Unfortunately, Kirby couldn't answer my question about Robert Rubin's and Joseph Stiglitz's working relationship. Stiglitz's is more progressive than the neoliberal Rubin. Where Rubin and Stiglitz disagreed is on the size of the deficit reduction package in 1993. Former Clinton administratin Council of Economic Advisers, Laura Tyson, reviewed both Rubin's and Stiglitz's books and weighs their differences. What is interesting is the pro-business Rubin supported vetoing welfare reform (Rubin supports government and private sector anti-poverty programs.) and Stiglitz helped create "third way" neoliberal economic policy theory. Rubin's and Stiglitz's debates were more about policy and both of them could make excellent arguments to counter each other and Kirby should have been in the room with a tape recorder.
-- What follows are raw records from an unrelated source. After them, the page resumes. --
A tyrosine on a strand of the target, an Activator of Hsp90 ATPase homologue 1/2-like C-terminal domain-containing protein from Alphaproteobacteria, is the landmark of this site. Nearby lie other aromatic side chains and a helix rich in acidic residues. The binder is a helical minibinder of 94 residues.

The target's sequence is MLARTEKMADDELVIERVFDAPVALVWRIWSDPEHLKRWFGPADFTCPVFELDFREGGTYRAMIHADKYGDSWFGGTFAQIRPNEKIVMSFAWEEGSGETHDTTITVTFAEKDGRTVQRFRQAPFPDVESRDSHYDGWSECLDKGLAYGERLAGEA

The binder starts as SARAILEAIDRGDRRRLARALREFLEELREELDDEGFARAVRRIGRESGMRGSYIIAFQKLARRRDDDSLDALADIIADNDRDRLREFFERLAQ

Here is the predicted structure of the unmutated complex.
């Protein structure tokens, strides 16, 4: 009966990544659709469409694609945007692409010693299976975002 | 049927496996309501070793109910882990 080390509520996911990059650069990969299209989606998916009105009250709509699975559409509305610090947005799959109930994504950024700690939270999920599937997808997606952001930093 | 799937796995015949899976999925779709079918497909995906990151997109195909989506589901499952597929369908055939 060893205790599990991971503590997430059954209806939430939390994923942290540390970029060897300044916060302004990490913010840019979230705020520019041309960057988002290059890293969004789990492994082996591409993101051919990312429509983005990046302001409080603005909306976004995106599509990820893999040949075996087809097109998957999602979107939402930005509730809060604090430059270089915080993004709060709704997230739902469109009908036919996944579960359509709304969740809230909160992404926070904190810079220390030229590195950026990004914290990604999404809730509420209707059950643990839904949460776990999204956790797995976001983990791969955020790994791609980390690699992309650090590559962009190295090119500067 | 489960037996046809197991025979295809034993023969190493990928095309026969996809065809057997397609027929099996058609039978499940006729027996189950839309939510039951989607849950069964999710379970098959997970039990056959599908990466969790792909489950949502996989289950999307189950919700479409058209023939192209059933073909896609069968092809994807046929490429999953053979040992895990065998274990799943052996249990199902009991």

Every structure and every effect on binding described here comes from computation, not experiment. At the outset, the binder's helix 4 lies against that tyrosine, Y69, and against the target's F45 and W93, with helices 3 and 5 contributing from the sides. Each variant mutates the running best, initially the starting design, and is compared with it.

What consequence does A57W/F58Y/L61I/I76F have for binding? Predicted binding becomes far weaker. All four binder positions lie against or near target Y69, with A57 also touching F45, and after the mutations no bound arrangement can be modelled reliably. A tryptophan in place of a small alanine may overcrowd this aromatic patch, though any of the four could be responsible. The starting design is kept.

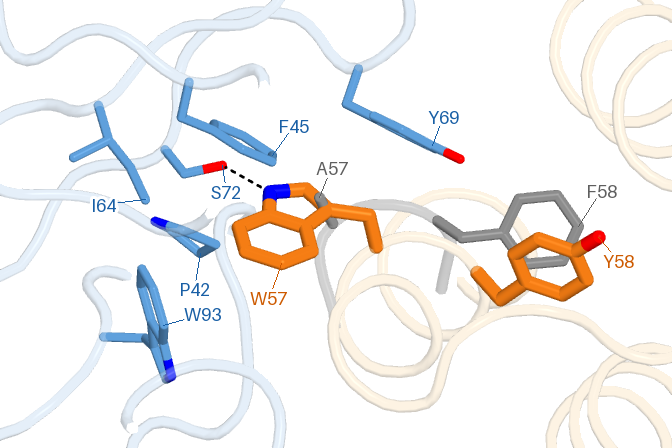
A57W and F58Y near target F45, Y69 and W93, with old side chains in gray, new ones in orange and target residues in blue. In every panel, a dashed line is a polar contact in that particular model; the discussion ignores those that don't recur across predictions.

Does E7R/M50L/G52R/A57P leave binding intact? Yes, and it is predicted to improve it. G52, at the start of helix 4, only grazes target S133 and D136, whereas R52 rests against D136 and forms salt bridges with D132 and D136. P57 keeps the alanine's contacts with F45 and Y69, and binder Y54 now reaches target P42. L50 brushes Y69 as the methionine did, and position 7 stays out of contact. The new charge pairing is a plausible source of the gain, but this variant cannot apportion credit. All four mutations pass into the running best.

These days Stiglitz is calling the Obama economic team incompetent or in the pocket of the banks. Rubin said that while he was at Citigroup "virtually nobody" saw the financial collapse coming. Guess which one is keeping a lower profile.
Agree or disagree with Rubin or Stiglitz they are both smarter than you will ever be. Both are better than former Bush amdinistration economic adviser Lawrence Lindsey. Only a true hack like Lindsey would argue that it wasn't the stimulus, but TARP (the bank bailout) and the FDIC that kept unemployment from rising to 15.7 percent. Lindsey advised President George W. Bush that the tax cuts would pay for themselves. One area that Rubin and Stiglitz agree on is that the surplus should have been used to pay off borrowed debt.
Trust me on the Kantor story -- I remember that one like it was yesterday.
ReplyDeleteAs for Rubin, answer us this, Michael: weird at all that this article doesn't mention Rubin's leadership at Citigroup, which was apparently on a more precarious cliff than anyone thought? Or am I being conspiratorial?
http://www.huffingtonpost.com/2011/01/13/citigroup-was-on-the-verg_n_808721.html
Rubin was long gone from Citigroup by the time the article was published. Rubin's time at Citigroup is worth mention but wasn't the author's priority.
ReplyDeleteI wonder if Mickey Kantor would look at Stiglitz and Rubin and wonder why Clinton doesn't realize he is more brilliant than these guys.
ReplyDeleteAnswer us this, Ben: how do you think against Stiglitz and Rubin with them tag team debating him. It is bad when a economist is fired from the Bush administration because of stupidity.